Since starting work, I encounter various technical terms every day. As I do not have a formal background in computer science, many of these terms leave me confused. I decided to read a blog to collect and organize this information. Over time, I became familiar with them.

First, let's explain their meanings:

Introduction of Token: A Token is created to alleviate the frequent requests from the client to the server, where the server often queries the database to compare the username and password, determining whether they are correct and providing appropriate feedback. In this context, the Token was born.
Definition of Token: A Token is a string generated by the server to serve as a token for the client to make requests. After the first login, the server generates a Token and returns it to the client. From then on, the client only needs to include this Token in requests, without needing to provide the username and password again.
Purpose of using Token: The purpose of the Token is to reduce the server's load and minimize frequent database queries, making the server more robust.

Understanding the significance of Token helps us clearly see why we need to use it.

Second, how to use Token?

This is the focus of this article, where I will introduce two commonly used methods.

Using device number / device MAC address as Token (recommended)

Client: The client obtains the device number/MAC address during login and passes it as a parameter to the server.

Server: Upon receiving this parameter, the server uses a variable to store it as a Token in the database and sets this Token in the session.

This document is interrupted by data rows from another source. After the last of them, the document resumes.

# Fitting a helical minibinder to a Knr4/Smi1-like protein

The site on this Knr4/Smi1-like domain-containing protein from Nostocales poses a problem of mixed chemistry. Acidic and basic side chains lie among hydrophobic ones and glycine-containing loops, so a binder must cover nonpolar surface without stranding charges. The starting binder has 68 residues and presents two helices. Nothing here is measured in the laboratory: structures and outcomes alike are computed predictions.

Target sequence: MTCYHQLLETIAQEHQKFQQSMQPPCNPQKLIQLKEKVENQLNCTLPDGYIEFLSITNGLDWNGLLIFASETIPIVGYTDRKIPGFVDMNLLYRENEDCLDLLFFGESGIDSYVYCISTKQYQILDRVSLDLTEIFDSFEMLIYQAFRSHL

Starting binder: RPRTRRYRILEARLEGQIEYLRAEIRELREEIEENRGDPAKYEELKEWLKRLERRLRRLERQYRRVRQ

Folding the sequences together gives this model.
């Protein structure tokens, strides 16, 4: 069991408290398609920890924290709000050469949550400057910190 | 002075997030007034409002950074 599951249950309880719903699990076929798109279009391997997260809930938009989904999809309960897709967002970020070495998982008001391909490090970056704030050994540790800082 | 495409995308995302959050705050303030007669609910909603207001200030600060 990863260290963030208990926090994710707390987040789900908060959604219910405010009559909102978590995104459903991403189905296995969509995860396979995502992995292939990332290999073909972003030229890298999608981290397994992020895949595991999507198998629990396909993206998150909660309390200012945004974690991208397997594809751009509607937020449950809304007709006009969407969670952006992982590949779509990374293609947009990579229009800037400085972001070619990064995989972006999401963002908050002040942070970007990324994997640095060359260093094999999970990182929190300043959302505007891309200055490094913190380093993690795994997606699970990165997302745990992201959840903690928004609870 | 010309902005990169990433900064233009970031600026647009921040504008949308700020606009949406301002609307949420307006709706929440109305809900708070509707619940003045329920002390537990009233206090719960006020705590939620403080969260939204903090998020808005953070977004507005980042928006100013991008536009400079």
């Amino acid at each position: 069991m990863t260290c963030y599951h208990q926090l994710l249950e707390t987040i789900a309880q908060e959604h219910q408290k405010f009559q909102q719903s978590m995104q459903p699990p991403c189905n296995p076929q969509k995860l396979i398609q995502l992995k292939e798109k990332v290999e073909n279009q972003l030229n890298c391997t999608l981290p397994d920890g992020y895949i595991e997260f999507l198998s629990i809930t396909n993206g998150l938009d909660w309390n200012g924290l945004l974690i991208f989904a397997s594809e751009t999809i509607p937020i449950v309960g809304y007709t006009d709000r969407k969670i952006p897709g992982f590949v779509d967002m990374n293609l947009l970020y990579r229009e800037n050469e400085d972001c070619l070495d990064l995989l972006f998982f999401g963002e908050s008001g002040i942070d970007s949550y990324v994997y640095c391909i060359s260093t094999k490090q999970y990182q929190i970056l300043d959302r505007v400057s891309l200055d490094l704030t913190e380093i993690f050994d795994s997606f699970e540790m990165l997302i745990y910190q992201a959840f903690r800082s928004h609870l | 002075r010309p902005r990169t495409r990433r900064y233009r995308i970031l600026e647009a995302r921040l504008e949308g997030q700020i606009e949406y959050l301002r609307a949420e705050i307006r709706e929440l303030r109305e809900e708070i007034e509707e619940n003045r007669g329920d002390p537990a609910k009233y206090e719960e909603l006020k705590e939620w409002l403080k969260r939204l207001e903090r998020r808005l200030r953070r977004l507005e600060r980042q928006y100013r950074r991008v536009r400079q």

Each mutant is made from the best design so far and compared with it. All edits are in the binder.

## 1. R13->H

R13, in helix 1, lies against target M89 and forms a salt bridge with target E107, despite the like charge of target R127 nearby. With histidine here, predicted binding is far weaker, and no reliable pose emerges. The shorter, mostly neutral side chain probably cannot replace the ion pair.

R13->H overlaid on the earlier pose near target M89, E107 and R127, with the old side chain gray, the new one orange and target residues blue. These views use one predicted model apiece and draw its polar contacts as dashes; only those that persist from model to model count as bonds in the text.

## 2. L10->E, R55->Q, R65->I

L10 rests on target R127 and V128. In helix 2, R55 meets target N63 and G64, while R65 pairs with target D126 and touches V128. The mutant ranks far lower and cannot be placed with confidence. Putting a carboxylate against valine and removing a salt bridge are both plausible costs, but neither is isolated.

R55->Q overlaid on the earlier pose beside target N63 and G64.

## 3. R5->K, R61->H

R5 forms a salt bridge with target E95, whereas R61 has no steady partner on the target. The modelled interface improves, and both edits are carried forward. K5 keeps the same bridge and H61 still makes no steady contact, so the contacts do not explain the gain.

Each time the client makes a request, it must intercept the request and compare the Token provided by the client with the Token in the server's session. If they match, the request is allowed; if not, it is rejected.

Analysis: At this point, the client and server share a unique identifier Token, ensuring that each device has a unique session. The downside of this method is that the client needs to pass the device number / MAC address as a parameter, and the server needs to store it. The advantage is that the client does not need to log in again; once logged in, it can continue to use the Token. The server handles the timeout issue. If the server's Token times out, it simply queries the database with the Token provided by the client and assigns it to the variable Token, thus restarting the Token's timeout countdown.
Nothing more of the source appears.